DLT, Oğuz Türkçesi özelliği olarak verilen t- >d-‘nin tersine bir gelişme kelime içi konumunda yine aynı Türkçe için verilmiştir. Kaşgarlı’ya göre keltür- kelimesindeki /t/ ünsüzü Oğuzlarda korunurken diğer Türklerce /d/’ye çevrilmektedir (DLT II 195). Dìvan’da “Oğuzca” kaydı olmadan bu yapı şu örneklerde görülmektedir: kandur- ‘su ve başkalarına kandırmak’ DLT II 192-7 (Kaşgarlı: Aslı “kandurdı”dır.) ~ kantur- DLT II 192-6; keldür- ‘getirmek’ DLT II 195-20, KB 4423 ~ keltür- DLT II 195-20, KB 3842; AH Ba478 (krş. ketür- AH 478); oldur- ‘oturmak’ DLT III 235-1, KB 771 ~ oltur- DLT I 224-5; tamdur- ‘yaktırmak’ DLT II 176-10, KB 4412 ~ tamtur- DLT II 176-8; tildür- ‘dildirmek’ DLT II 176-4 ~ tiltür- DLT II 175-12.

 

֍   -G- ~ -v-:  kagut ‘kavut, darıdan yapılan bir yemek’ DLT III 163-2 ~ kavut DLT III 163-2; ögüt ‘ögüt, vaaz’ DLT I 51-12 ~ övüt DLT I 102-11 (Kaşgarlı: Aslı “ögüt”tür.); süglin ‘sülün’ DLT I 444-6 ~ süwlin DLT I 444-7

-G- > Ø  Kelime ortasında /G/ sesi, ek başı durum da dahil olmak üzere genelde korunmuştur.
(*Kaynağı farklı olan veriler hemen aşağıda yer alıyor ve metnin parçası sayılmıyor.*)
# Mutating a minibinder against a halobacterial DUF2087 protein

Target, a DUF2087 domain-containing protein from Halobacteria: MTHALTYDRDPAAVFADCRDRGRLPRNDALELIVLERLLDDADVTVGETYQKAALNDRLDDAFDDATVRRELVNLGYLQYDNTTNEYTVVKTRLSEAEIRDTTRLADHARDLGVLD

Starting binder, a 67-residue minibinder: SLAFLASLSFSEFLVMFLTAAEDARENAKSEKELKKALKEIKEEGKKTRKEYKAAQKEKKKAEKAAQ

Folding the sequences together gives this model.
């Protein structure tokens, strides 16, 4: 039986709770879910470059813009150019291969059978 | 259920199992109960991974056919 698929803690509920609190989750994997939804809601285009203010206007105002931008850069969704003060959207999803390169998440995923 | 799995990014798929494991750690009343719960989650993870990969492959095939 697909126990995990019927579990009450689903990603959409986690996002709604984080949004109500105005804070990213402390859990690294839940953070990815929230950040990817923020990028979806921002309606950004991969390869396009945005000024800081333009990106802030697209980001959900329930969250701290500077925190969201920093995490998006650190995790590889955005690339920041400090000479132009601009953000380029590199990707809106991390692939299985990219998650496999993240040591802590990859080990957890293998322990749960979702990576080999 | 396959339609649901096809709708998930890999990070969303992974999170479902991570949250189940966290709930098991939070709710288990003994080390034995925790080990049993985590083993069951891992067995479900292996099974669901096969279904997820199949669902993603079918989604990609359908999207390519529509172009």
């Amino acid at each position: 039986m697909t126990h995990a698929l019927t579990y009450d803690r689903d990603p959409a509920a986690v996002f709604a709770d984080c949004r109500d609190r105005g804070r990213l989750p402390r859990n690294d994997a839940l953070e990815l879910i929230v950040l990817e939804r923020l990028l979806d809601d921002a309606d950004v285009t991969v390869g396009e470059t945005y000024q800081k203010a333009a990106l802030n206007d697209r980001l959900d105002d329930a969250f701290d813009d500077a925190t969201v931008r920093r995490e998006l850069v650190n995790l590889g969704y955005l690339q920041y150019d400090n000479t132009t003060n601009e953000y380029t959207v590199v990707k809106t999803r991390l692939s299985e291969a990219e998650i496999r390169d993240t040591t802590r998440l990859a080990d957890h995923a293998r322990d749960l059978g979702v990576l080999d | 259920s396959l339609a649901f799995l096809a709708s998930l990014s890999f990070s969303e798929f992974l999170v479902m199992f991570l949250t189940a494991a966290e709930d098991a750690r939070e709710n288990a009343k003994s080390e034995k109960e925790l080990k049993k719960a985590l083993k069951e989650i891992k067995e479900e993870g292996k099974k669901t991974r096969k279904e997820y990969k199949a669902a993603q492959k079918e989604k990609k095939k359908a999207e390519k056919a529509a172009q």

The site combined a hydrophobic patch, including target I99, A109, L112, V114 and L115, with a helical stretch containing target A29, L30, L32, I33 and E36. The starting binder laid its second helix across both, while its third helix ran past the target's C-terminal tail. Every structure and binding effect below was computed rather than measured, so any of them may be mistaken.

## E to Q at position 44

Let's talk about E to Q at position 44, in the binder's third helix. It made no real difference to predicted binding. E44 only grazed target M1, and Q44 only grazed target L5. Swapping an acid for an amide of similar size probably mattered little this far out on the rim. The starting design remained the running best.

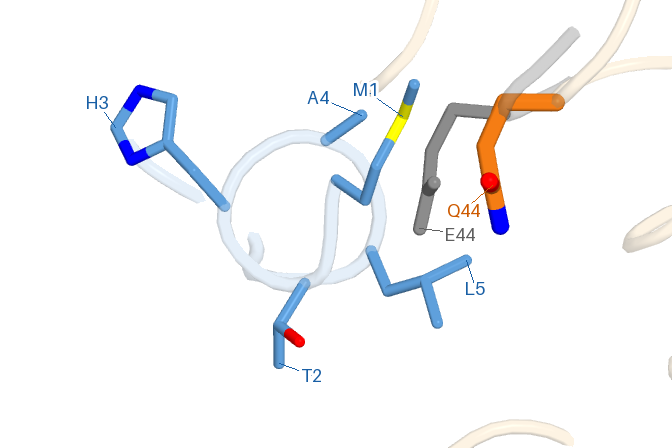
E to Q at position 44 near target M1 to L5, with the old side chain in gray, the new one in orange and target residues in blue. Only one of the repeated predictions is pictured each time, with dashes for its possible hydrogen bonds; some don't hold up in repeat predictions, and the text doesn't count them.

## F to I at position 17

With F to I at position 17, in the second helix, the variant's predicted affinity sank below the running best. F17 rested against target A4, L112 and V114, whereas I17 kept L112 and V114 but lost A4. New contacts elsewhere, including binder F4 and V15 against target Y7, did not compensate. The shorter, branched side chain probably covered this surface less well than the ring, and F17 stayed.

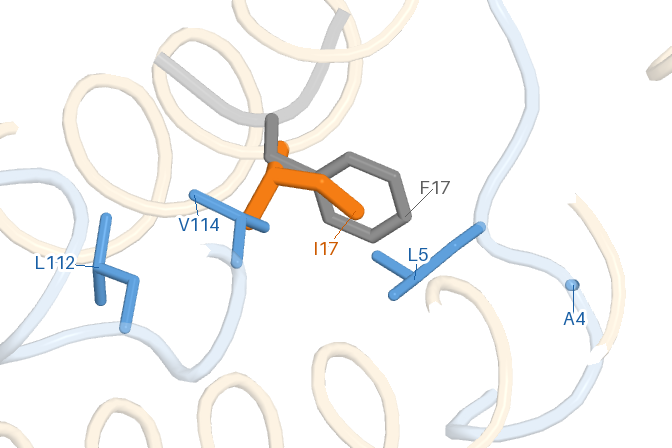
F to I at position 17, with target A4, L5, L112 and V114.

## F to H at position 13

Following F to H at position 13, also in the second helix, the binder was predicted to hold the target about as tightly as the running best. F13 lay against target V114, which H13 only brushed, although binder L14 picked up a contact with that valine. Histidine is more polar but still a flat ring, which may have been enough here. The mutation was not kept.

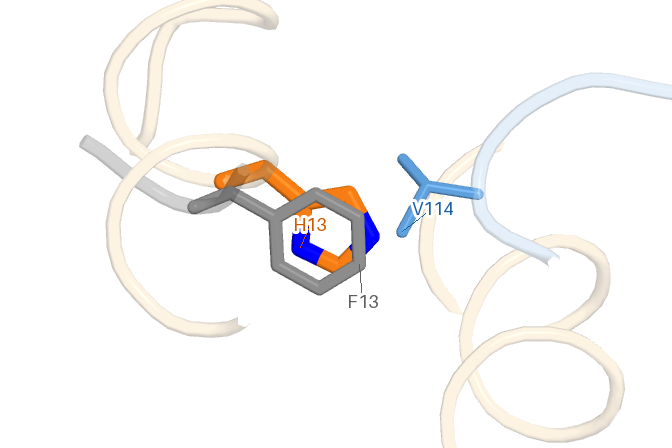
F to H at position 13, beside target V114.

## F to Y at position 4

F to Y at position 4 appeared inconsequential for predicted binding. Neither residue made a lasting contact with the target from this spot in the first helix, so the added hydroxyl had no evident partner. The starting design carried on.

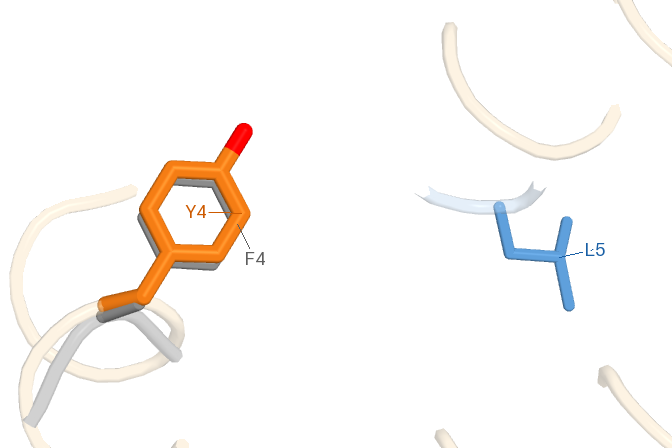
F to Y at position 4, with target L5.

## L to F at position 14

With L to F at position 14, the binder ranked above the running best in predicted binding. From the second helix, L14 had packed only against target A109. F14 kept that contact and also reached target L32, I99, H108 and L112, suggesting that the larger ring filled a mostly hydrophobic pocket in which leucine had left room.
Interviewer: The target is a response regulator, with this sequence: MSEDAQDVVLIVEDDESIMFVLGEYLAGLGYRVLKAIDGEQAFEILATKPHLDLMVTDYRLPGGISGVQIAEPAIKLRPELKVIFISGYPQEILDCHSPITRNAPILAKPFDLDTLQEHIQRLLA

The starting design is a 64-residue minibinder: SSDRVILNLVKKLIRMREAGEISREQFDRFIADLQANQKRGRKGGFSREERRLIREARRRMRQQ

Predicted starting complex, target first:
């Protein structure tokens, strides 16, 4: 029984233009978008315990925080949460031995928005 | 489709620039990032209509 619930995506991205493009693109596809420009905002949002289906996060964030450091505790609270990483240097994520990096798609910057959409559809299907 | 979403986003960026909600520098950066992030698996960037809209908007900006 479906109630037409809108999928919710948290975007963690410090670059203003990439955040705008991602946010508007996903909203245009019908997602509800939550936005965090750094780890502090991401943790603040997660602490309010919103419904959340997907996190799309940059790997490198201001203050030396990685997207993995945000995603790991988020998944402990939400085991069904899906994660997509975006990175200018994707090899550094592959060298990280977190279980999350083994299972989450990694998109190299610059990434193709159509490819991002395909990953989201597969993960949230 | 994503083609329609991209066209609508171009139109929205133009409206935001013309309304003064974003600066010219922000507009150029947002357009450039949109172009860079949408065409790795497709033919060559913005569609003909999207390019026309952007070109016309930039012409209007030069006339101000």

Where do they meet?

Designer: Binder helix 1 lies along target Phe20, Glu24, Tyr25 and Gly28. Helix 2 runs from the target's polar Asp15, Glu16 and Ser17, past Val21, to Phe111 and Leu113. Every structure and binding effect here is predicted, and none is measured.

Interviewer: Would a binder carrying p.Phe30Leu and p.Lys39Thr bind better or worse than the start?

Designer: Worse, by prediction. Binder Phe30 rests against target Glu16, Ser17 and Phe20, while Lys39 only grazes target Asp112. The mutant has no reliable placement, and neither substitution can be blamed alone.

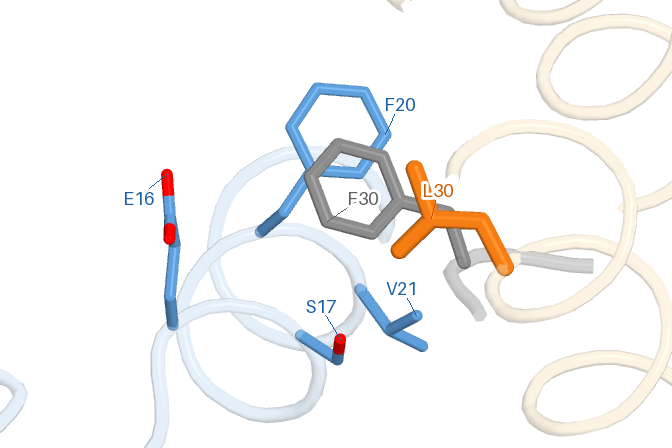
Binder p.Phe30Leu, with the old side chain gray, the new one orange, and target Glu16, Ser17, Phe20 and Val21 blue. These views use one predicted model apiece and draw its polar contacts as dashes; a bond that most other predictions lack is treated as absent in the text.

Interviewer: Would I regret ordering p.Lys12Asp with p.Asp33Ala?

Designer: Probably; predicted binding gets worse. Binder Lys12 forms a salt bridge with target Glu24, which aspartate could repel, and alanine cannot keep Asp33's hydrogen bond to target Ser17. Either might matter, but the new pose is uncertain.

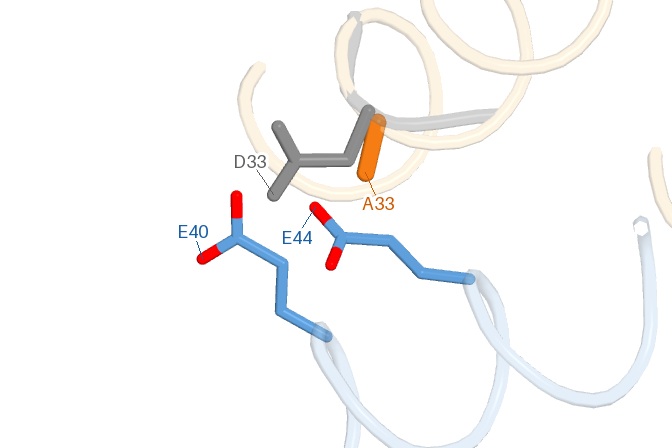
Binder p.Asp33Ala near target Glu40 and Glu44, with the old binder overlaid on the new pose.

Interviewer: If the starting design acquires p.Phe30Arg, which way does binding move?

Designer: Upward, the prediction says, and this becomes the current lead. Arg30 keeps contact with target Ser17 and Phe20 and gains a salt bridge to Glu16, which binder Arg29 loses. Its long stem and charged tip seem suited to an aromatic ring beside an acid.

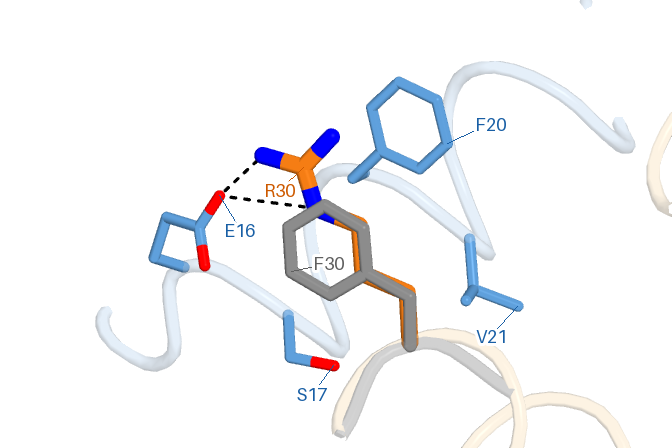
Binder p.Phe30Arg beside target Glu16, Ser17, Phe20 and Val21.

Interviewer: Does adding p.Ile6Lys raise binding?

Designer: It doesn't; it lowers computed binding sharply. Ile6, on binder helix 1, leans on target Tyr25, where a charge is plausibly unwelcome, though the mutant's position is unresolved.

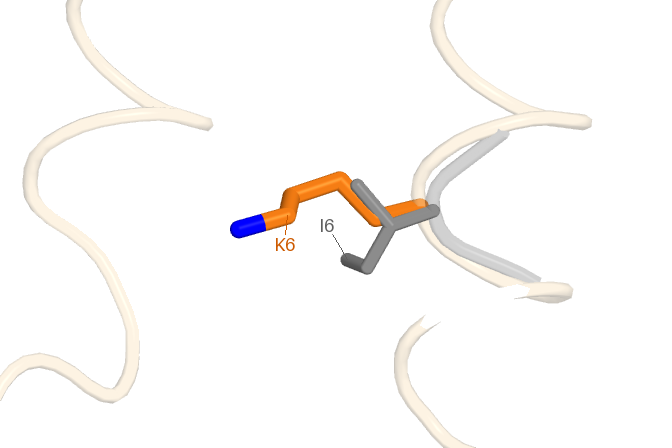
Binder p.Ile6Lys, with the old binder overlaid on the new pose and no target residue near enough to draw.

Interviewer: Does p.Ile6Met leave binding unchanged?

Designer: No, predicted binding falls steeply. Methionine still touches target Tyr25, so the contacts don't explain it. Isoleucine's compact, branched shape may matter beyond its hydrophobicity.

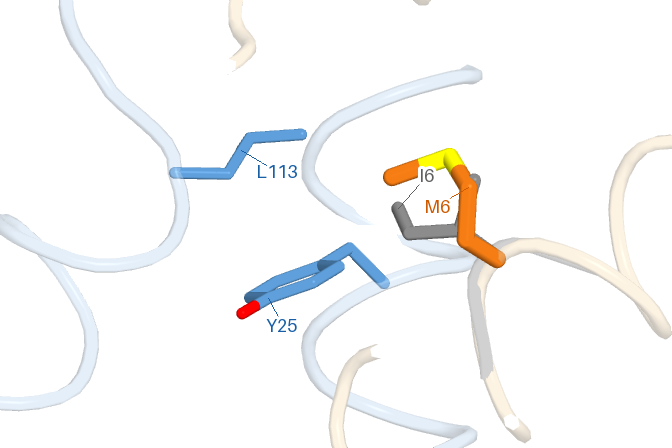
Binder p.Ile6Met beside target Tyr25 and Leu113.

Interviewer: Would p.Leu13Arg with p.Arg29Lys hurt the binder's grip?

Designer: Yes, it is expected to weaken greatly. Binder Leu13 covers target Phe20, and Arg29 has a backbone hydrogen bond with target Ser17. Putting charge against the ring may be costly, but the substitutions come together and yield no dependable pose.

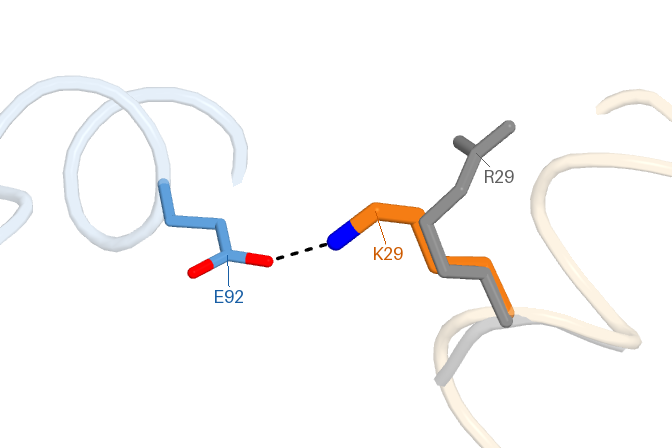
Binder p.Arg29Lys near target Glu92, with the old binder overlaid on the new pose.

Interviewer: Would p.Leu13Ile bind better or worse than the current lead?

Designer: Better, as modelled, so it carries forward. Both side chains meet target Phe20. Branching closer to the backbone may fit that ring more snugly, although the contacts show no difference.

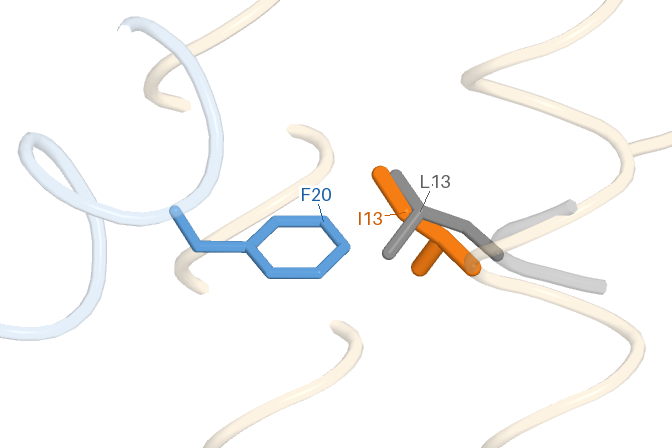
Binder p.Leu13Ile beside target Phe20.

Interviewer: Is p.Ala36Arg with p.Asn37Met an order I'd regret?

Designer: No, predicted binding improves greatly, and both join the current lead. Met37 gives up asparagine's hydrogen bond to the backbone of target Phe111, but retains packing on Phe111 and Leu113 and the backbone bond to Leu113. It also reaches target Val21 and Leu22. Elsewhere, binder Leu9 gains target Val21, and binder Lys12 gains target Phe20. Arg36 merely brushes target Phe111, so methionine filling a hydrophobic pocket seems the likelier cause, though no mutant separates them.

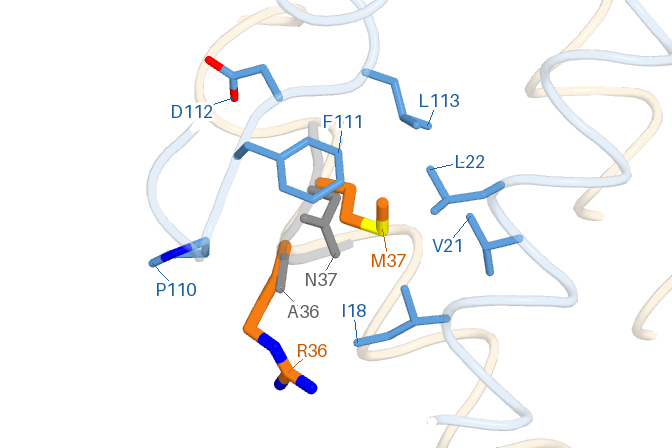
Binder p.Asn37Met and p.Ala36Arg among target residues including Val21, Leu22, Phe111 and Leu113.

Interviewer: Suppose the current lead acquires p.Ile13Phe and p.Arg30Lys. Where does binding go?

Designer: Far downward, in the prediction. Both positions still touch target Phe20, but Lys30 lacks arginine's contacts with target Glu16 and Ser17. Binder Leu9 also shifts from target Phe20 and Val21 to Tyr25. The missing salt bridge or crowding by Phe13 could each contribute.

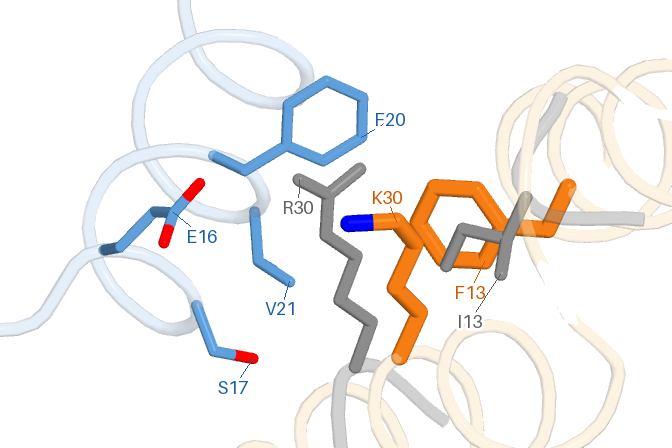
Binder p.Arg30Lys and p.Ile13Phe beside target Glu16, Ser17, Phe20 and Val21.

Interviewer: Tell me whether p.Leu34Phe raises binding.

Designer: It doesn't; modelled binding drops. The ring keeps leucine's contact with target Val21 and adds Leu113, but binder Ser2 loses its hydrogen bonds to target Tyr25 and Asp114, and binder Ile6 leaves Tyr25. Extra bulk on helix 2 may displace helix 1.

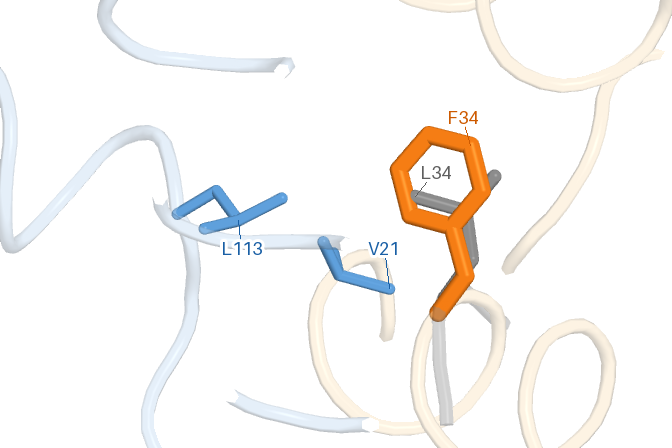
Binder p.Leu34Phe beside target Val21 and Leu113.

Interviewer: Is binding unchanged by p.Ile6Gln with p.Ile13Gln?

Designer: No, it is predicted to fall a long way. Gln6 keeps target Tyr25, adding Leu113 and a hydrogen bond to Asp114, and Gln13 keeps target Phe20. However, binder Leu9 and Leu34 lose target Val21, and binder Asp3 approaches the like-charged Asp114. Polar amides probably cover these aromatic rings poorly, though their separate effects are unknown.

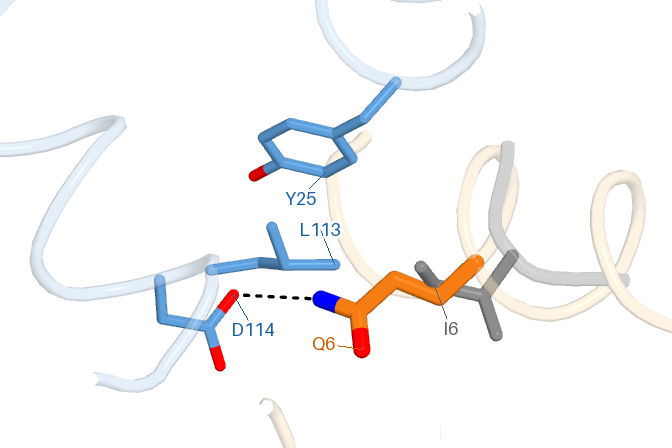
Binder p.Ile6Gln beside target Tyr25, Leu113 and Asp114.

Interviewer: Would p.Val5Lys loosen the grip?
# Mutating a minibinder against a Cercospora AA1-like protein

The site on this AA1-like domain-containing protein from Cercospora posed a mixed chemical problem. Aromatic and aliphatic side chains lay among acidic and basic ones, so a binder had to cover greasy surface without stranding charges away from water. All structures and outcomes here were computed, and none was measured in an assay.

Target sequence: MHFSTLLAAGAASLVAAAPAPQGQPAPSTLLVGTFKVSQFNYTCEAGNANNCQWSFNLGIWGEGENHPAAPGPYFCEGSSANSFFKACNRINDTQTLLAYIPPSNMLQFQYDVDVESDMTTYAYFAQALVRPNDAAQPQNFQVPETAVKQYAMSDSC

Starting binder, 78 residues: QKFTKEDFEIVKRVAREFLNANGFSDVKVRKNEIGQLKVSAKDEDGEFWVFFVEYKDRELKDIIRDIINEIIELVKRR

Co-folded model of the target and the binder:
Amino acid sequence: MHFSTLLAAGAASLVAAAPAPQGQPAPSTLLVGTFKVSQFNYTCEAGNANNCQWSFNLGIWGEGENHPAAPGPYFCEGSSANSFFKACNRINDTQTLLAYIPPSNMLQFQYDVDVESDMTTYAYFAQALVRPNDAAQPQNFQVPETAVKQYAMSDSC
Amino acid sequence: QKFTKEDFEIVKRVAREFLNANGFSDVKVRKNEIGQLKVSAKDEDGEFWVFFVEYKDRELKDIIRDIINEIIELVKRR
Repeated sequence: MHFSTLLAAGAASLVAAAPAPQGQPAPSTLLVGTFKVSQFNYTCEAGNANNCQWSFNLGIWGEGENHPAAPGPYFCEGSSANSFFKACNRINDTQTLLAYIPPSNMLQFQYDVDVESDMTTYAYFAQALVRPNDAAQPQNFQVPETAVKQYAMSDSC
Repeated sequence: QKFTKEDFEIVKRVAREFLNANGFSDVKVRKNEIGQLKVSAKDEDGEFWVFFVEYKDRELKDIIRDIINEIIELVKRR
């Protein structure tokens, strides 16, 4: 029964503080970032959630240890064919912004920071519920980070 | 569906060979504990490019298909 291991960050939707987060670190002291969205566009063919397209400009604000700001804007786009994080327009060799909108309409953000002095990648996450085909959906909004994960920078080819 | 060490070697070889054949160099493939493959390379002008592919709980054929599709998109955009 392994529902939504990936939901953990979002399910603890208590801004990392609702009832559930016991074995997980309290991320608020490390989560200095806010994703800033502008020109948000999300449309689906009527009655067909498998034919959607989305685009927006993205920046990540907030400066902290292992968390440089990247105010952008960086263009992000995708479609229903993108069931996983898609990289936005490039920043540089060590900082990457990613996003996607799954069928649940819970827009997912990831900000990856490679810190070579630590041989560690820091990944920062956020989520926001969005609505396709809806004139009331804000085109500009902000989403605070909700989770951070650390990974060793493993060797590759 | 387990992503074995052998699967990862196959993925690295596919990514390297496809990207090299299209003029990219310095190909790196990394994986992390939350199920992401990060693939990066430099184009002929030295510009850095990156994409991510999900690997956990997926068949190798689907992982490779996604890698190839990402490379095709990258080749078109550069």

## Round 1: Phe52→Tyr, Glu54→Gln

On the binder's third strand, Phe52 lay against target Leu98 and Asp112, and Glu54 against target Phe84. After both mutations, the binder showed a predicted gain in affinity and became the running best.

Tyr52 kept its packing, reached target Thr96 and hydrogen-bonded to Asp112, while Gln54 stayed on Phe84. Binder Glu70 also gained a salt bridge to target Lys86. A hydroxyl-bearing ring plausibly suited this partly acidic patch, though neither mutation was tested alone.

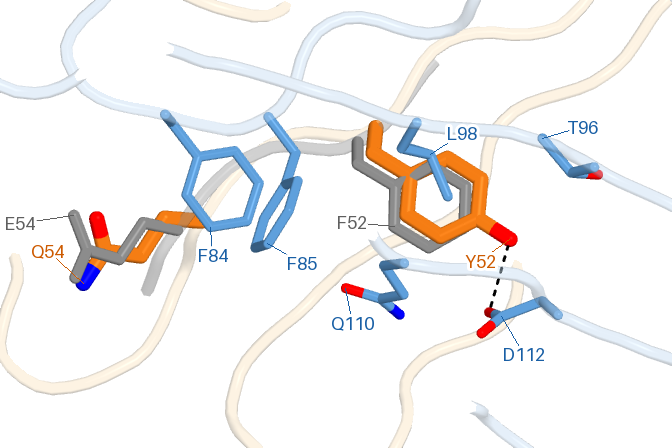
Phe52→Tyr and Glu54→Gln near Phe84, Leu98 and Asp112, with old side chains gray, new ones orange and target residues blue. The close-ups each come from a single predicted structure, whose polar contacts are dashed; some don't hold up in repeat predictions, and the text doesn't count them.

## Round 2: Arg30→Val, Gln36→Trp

DLT bu ses gelişmesi aşağıda parantez içindeki eklemelerden de anlaşılacağı gibi Oğuz ve Kıpçak dillerine bağlanmıştır. Fakat bu açıklamanın olmadığı birkaç örnekte ve başka eserlerde –G- >  Ø‘ın ilk örneklerine rastlamak mümkün olmaktadır: boşgun- ‘boş kalmak’ DLT II 238-2 > boşun- DLT II 238-6 (Kaşgarlı: Aslı “boşundı”dır. krş. boşut- ‘boş bırakmak’ 1059); çumguk ‘alakarga’ DLT I 33-16, KB 77 > çumuk DLT I 33-16; eşgek ‘eşek’ DLT I 111-1 > eşek DLT II 246-9 (krş. eşyek DLT I 111-2); kerge- ‘yaraşmak’ DLT 362-24 > kerek ‘gerek, yaraşır’ DLT I 126-3, AH 297, KB 185; kirtgün - ‘inanmak’ DLT III 423-21 > kirtin- DLT I 416-19; tamgak ‘boğaz, damak’ DLT I 33-17 > tamak AH 207, DLT I 33-17 (Kaşgarlı: Kelimenin ortasındaki g harfini atmakta Oğuzlarla Kıpçaklar birbirlerine uymuşlardır. ); tançga- ‘bozulmak, çürümek’ DLT III 303-21 (Kaşgarlı: Kelimenin aslı “tançgadı”dır. Oğuzlarla Kıpçaklar gerek isimlerin gerek fiillerin ortasında bulunan g harfini atarlar.) > tança- DLT III 303-20 (krş. tınçı- DLT III 276-8); bar-agan ‘çok giden’ DLT I 33-20 ~ bar-an DLT I 33-21; ur-agan DLT I 33-22 ~ ur-an DLT I 33-23 (Kaşgarlı: Oğuzlarla Kıpçaklar “baran” ... “uran” derler.)

 

֍  ń > n ~ y Uygur Türkçesi metinlerinden itibaren iki türlü gelişime başlayan bu ses Karahanlı metinlerinde de gelişimini bu yönde sürdürmüştür. DLT’te bu sesle ilgili şu açıklama vardır: “Argular, kelimenin ortasında veya sonunda bulunan y harfini n'ye çevirirler. Türkler 'koyun'a “koy”, Argular “kon” derler. Türkler 'yoksul'a “çıgay”, Argular “çıgan” derler. Türkler “hangi şey?” anlamına olarak “kayu nenğ”, Argular “kanu” derler. Kaşgarlı’nın Argulara bağladığı ń > n gelişimi, özellikle kańu kelimesinde dönemin diğer eserlerinde de görülmektedir. Bunun dışında palatel n sesi y tarafındadır:  ayıg ‘fena, kötü’ DLT I 84-14, KB 5175; çıgay ‘fakir, yoksul’ KB 1923, DLT I 31-13, çıgaylık ‘fakirlik’ AH 187 ~ çıgan DLT I 31-13; kanı ‘hani, nerede’ DLT III 237-4, KB 570, AH 41 (krş. kanu DLT I 31-14) ~ kayu DLT I 31-14, KB 73, AH 235 (krş. kayda KB 154, AH 419); koy ‘koyun’ DLT I 31-12, KB 1412 ~ kon DLT I 31-12, KB 1500.

 

֍   -r- > Ø: berk ‘muhafaza edilmiş, sağlam’ DLT I 349-18 ~ bek DLT I 333-26; berkle-  ~ bekle- DLT III 292-26

[1] Ye. D. Polivanov, “K voprosu o dolgiò glasnıò v obşçe-turetskom prayazıke”, Dokladı AN SSSR 1927, s. 151.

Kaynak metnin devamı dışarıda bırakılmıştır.